▶ _Required work_
Return all lines below containing the word "from".

(Data entries)
──────────

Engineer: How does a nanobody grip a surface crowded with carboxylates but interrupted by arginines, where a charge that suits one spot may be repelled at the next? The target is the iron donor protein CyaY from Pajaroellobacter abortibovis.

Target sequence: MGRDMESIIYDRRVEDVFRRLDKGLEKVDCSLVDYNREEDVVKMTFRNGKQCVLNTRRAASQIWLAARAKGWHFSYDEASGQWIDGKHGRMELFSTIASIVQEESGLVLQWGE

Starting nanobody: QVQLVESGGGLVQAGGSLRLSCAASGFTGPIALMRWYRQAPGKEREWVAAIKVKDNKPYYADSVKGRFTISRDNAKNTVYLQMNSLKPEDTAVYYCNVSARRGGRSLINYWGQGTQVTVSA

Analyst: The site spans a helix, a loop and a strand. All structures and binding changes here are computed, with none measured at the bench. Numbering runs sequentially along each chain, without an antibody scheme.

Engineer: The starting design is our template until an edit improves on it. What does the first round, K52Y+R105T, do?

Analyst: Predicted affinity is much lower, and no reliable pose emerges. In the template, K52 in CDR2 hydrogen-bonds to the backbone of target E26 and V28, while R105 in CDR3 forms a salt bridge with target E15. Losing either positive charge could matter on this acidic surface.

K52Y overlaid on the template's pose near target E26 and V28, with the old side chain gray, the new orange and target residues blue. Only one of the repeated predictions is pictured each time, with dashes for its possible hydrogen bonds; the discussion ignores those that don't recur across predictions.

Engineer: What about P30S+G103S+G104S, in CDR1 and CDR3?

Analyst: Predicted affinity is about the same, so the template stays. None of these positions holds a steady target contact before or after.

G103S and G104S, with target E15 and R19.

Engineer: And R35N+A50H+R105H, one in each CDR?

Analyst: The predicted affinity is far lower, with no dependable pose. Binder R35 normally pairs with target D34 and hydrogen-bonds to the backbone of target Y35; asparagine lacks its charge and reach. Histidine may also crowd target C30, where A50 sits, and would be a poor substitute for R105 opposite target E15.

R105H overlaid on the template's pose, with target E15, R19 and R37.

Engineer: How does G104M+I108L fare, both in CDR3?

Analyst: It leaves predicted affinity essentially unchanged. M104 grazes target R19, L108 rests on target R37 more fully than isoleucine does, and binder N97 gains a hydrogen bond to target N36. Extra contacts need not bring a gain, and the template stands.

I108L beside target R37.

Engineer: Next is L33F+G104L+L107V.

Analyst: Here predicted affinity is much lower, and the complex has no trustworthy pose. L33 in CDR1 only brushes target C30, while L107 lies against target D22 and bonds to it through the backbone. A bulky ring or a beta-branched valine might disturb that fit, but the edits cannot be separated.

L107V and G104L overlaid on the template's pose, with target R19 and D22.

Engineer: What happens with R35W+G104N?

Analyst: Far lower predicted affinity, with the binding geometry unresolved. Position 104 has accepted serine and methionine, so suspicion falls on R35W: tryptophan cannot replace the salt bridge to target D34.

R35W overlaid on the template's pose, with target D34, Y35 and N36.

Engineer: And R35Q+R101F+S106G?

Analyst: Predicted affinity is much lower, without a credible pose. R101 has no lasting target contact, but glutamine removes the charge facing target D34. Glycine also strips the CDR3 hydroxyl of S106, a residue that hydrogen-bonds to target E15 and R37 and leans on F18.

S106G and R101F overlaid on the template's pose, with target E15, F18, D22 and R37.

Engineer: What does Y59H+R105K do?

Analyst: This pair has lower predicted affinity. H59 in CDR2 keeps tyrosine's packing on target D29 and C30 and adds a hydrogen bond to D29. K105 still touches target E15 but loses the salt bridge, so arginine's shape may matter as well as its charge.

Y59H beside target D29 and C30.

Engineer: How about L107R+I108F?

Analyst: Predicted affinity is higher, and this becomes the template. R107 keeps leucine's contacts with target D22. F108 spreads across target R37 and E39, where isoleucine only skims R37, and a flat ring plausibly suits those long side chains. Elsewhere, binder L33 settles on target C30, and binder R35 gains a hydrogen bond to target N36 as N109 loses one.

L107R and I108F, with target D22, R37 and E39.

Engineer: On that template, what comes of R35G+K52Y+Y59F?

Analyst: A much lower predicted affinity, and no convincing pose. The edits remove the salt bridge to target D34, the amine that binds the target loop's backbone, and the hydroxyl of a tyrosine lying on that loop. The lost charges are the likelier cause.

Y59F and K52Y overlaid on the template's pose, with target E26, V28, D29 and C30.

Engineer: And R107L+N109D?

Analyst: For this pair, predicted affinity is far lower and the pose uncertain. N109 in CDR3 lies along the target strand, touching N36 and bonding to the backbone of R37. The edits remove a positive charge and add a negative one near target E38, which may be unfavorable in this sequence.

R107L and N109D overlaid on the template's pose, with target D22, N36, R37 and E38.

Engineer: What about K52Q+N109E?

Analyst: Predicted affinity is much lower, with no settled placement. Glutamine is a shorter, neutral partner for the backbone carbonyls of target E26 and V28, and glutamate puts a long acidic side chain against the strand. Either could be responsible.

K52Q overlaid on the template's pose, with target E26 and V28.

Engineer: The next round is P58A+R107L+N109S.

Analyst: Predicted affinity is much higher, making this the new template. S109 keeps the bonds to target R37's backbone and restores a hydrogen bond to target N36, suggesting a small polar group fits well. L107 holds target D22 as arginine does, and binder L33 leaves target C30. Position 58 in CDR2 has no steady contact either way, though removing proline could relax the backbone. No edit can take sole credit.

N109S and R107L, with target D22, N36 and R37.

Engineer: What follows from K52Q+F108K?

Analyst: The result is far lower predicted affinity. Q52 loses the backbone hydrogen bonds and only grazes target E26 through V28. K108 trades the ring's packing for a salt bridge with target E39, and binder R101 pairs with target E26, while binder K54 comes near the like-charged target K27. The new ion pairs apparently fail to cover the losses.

──────────

▶ _Result of the task_
Engineer: How does a nanobody grip a surface crowded with carboxylates but interrupted by arginines, where a charge that suits one spot may be repelled at the next? The target is the iron donor protein CyaY from Pajaroellobacter abortibovis.
Engineer: What follows from K52Q+F108K?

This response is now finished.